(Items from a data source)
--------------------------------

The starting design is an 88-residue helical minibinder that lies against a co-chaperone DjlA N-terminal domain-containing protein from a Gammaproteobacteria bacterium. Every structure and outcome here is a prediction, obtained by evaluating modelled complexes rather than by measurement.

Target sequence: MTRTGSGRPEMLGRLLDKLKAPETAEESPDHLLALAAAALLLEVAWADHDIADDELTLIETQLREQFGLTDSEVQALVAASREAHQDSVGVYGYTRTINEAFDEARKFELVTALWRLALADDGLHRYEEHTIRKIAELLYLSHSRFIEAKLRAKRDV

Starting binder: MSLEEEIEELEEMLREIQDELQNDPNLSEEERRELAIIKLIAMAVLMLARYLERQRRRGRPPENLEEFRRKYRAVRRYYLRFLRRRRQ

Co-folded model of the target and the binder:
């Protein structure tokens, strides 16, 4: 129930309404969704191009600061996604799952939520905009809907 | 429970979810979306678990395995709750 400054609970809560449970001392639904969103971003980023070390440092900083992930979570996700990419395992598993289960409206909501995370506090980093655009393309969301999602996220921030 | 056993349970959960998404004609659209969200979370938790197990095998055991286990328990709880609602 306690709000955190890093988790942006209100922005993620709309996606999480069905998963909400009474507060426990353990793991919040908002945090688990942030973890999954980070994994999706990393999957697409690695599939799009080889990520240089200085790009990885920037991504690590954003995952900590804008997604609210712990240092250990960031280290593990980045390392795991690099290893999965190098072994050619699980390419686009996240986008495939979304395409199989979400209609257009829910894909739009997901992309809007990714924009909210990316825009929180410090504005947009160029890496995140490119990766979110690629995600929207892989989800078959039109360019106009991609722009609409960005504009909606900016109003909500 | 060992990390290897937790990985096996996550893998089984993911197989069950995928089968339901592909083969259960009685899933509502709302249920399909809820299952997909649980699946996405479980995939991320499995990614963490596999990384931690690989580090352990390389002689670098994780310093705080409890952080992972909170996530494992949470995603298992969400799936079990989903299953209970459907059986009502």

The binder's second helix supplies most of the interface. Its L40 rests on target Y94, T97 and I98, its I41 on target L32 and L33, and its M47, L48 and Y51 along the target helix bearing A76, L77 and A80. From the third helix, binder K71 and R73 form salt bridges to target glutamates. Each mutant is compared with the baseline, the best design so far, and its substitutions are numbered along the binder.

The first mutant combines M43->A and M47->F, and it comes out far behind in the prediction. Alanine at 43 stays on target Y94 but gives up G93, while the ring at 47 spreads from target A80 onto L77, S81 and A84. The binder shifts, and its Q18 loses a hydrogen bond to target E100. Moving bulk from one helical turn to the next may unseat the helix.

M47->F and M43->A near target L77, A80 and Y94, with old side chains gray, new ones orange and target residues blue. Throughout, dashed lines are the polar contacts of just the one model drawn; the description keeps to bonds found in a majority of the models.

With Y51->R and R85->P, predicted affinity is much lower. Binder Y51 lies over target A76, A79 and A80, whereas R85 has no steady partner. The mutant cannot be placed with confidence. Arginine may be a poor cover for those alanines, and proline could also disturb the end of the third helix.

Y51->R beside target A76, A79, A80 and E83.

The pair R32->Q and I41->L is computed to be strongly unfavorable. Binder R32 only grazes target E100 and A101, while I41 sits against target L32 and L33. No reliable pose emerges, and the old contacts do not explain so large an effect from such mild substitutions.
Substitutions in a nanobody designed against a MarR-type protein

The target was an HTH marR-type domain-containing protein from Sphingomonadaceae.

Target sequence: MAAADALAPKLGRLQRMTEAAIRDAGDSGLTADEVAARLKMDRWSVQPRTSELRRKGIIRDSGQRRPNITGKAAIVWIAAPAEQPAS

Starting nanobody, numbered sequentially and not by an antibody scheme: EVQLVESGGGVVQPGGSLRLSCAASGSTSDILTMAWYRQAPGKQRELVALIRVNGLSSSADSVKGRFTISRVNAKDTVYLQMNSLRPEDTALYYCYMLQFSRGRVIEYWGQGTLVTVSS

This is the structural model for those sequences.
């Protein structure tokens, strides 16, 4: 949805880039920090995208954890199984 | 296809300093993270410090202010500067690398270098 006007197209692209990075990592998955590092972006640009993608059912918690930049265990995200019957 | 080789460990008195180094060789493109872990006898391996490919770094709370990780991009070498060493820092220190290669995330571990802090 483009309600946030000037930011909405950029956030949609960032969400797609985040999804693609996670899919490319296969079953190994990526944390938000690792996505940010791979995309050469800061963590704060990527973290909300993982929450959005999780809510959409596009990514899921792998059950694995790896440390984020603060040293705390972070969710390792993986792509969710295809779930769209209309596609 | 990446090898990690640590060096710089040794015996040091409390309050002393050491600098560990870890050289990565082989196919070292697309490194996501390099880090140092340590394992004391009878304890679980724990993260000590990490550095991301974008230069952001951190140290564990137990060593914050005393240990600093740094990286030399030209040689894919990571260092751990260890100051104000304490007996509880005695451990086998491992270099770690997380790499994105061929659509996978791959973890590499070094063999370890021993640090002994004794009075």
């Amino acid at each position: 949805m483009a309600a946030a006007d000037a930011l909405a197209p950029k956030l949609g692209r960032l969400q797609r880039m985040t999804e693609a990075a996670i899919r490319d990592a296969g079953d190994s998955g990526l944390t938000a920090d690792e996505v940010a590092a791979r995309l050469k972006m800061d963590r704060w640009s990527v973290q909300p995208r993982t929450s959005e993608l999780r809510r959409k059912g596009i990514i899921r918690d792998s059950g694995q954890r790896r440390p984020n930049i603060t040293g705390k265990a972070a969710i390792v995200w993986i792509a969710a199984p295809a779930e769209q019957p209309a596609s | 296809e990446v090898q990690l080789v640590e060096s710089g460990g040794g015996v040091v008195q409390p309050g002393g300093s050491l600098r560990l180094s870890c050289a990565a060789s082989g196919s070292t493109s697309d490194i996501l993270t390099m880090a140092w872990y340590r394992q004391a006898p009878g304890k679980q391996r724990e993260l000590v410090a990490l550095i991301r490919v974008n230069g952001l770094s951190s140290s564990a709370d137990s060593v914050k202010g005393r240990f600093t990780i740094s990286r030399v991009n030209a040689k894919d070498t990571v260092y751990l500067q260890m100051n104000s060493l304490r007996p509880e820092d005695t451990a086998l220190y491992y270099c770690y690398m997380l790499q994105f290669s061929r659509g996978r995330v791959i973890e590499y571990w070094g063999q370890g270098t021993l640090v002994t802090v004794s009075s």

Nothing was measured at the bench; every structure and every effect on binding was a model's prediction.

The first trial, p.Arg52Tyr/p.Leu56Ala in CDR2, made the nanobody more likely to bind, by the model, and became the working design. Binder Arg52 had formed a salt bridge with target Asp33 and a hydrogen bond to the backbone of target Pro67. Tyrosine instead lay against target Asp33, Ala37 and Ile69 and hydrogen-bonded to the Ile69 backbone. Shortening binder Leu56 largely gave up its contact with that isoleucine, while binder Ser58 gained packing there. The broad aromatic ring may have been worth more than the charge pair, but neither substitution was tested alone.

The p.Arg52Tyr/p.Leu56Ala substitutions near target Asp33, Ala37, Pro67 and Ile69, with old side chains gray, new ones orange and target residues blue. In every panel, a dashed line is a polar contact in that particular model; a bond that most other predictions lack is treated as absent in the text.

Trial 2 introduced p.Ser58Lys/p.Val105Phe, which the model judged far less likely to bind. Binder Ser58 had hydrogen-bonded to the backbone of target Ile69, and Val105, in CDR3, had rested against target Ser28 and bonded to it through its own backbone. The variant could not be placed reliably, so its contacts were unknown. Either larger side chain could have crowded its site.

--------------------------------

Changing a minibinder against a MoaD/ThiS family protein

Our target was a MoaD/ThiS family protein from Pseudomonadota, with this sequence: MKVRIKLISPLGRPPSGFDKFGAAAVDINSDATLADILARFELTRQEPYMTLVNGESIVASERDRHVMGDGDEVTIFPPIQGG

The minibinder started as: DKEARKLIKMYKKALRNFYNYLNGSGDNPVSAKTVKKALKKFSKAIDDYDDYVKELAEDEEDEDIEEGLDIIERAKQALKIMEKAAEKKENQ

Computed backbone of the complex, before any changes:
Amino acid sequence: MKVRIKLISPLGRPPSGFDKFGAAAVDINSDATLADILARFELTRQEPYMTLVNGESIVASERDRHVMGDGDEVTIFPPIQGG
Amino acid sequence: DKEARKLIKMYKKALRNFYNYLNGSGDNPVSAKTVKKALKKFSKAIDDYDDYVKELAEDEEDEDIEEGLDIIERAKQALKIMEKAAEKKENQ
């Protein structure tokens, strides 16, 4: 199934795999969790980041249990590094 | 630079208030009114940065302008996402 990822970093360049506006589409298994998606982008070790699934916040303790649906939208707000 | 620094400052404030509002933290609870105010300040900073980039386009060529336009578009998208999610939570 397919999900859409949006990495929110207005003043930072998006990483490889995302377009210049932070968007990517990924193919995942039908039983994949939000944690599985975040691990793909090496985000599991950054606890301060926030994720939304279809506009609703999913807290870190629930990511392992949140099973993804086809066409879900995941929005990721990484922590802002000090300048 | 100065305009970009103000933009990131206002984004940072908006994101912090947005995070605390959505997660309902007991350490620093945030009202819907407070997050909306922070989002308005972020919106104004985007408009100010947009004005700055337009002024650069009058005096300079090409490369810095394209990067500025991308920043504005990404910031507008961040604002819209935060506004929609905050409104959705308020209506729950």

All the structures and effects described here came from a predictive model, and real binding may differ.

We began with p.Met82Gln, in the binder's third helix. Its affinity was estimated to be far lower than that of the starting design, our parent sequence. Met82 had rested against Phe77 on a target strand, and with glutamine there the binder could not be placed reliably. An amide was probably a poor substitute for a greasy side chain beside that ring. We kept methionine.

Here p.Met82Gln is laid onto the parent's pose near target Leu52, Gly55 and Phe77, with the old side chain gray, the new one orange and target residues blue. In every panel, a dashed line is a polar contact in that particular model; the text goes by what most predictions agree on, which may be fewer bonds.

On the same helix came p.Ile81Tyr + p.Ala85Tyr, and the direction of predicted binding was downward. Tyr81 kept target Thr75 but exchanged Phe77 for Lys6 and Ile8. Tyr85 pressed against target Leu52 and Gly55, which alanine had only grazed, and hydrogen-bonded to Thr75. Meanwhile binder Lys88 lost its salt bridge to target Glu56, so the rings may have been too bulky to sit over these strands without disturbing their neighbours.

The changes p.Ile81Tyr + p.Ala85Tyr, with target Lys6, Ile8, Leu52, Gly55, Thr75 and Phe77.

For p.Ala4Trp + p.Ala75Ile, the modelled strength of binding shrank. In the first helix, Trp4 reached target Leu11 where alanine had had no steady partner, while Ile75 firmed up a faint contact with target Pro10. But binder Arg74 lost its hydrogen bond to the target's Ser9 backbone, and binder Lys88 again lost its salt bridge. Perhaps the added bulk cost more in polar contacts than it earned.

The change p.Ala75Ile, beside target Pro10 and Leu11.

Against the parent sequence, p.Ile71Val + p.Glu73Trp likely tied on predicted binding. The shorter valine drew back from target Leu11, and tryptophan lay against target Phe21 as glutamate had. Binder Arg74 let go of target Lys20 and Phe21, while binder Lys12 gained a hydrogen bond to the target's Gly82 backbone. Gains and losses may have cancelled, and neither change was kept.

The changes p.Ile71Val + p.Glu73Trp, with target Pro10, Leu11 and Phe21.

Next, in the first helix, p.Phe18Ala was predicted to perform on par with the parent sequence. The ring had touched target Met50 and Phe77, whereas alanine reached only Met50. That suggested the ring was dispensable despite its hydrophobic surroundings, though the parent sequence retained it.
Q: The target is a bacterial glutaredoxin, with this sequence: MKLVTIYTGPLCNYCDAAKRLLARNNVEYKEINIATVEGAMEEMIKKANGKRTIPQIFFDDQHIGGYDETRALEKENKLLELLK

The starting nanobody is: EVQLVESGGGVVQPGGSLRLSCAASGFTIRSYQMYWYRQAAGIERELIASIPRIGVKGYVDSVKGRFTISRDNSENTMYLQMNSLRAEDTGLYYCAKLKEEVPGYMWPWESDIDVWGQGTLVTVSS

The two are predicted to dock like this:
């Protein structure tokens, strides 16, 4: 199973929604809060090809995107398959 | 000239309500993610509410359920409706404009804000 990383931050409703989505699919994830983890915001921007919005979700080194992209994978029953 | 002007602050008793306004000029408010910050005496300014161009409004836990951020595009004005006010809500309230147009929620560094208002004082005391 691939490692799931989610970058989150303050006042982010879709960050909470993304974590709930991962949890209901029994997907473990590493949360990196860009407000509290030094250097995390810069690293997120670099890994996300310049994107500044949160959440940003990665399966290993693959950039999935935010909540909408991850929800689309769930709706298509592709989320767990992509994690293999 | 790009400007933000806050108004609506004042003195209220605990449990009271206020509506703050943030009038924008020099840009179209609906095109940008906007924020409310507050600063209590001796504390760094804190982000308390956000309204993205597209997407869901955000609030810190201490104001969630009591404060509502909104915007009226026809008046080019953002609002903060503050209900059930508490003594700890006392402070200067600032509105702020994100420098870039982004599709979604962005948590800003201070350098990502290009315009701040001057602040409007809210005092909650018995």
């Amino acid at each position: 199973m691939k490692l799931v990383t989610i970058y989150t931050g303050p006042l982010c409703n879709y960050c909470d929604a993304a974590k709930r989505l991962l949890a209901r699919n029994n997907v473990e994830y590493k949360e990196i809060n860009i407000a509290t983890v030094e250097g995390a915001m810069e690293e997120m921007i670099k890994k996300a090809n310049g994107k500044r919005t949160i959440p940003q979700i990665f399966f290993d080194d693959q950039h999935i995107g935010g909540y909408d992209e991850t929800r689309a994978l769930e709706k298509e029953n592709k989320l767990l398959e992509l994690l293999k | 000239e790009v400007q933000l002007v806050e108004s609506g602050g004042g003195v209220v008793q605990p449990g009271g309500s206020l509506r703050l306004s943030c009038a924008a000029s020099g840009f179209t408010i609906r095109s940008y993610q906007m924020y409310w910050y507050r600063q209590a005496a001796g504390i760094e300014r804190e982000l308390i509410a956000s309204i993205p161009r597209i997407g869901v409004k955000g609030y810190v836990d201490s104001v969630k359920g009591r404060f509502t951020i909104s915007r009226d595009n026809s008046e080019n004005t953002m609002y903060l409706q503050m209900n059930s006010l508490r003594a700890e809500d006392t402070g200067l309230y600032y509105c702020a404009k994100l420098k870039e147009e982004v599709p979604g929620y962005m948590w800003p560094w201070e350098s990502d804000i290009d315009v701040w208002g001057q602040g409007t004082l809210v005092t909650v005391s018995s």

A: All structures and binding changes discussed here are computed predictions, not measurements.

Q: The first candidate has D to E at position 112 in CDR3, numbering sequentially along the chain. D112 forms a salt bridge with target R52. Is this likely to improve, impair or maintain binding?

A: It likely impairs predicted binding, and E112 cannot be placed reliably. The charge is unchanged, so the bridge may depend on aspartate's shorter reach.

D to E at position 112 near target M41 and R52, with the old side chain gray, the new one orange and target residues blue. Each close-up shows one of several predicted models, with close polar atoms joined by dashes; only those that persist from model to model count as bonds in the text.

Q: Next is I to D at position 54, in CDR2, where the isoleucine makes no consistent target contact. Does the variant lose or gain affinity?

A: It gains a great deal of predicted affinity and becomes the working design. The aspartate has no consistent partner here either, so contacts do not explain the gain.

--------------------------------

**Exercise prompt**
Check each line of the records for "kept" and copy the ones that contain it.

**Reply**
We began with p.Met82Gln, in the binder's third helix. Its affinity was estimated to be far lower than that of the starting design, our parent sequence. Met82 had rested against Phe77 on a target strand, and with glutamine there the binder could not be placed reliably. An amide was probably a poor substitute for a greasy side chain beside that ring. We kept methionine.
On the same helix came p.Ile81Tyr + p.Ala85Tyr, and the direction of predicted binding was downward. Tyr81 kept target Thr75 but exchanged Phe77 for Lys6 and Ile8. Tyr85 pressed against target Leu52 and Gly55, which alanine had only grazed, and hydrogen-bonded to Thr75. Meanwhile binder Lys88 lost its salt bridge to target Glu56, so the rings may have been too bulky to sit over these strands without disturbing their neighbours.
Against the parent sequence, p.Ile71Val + p.Glu73Trp likely tied on predicted binding. The shorter valine drew back from target Leu11, and tryptophan lay against target Phe21 as glutamate had. Binder Arg74 let go of target Lys20 and Phe21, while binder Lys12 gained a hydrogen bond to the target's Gly82 backbone. Gains and losses may have cancelled, and neither change was kept.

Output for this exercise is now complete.